Gwent Archives (Welsh: Archifau Gwent) is the local records office and genealogy centre, based in Ebbw Vale, South Wales for the historic county of Monmouthshire. It covers the modern local authority areas of Blaenau Gwent, Caerphilly County Borough, Monmouthshire, Newport and Torfaen.

==Background==
Monmouthshire Record Office was established in 1938 at the Shire Hall in Newport. Following local government reorganisation in 1974, it became the Gwent County Record Office and moved to the newly built County Hall in Cwmbran. In October 2011 the record office moved from Cwmbran to a newly developed site in Ebbw Vale and was renamed Gwent Archives.

==Location==
The Gwent Archives are housed in the Grade II* listed office buildings of Ebbw Vale Steelworks.
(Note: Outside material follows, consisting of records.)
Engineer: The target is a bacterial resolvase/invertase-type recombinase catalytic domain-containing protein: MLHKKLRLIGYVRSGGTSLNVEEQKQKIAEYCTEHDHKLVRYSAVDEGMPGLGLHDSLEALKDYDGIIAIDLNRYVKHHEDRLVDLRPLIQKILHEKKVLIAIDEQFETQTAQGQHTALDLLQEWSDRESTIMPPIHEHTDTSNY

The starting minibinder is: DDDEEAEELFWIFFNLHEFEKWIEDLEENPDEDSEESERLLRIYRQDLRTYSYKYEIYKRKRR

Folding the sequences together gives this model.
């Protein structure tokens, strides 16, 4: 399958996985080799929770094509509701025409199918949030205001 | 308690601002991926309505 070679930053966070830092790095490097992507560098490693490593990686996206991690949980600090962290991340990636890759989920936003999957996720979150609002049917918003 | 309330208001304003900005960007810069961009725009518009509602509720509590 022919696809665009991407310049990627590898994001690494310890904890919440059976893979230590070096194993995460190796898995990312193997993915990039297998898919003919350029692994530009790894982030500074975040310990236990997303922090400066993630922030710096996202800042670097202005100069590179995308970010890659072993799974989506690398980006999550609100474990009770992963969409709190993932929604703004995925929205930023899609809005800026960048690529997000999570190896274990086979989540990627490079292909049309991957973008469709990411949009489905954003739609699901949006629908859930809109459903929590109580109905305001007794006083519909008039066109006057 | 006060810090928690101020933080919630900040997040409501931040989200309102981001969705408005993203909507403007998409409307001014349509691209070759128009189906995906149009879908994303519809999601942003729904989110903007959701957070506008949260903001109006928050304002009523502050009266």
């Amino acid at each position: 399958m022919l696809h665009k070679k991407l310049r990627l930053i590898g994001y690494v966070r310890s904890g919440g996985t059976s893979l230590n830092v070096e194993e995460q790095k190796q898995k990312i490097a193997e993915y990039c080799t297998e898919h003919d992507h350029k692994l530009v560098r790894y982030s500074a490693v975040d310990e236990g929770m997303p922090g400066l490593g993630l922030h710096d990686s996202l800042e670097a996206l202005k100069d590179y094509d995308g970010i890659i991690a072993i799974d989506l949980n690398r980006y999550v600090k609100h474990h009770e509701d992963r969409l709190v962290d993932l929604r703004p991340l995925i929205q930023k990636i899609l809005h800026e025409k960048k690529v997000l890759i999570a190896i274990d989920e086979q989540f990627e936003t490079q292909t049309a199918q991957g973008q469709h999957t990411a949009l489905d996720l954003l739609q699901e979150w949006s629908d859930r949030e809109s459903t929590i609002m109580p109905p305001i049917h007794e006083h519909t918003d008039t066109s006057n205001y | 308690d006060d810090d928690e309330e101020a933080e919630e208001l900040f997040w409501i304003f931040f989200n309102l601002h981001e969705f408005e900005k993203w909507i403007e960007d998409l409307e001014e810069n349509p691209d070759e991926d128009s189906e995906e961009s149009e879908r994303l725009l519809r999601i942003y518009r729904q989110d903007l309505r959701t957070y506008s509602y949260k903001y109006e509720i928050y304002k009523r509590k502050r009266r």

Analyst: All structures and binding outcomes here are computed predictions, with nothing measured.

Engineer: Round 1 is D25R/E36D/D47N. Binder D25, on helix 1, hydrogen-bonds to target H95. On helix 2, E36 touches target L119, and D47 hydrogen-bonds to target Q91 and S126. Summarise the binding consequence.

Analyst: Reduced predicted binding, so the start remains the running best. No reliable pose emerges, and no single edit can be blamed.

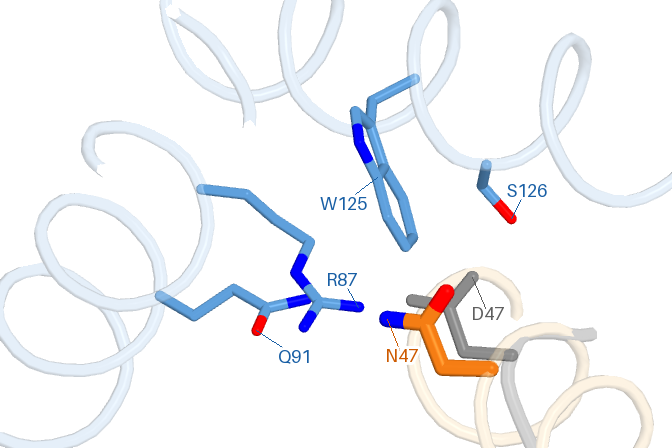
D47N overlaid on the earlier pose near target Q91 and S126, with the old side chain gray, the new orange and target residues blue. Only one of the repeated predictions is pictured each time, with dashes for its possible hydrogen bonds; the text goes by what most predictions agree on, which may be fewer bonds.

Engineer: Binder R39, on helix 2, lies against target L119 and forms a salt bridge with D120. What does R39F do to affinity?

The red brick building with its tall clock tower was built in 1915/6 for the Ebbw Vale Iron and Steel Company. In 2009 plans were approved for architects Stride Treglown to convert the building into a headquarters for Gwent Record Office, with a new extension, exhibition and educational facilities. The building was finished off with a bilingual poem specially written by the National Poet of Wales, Gillian Clarke, which is partially reproduced on the facade of the new extension.

==Holdings==
Gwent Archives has two main strongrooms with 6 miles (10 km) of shelving, containing records going back as far as the 12th-century. The new wing has a double roof to help keep a stable temperature and environment. The Ebbw Vale Steelworks Archive Trust, a voluntary group which preserves the history of the industry in the area, is also based at the Archives.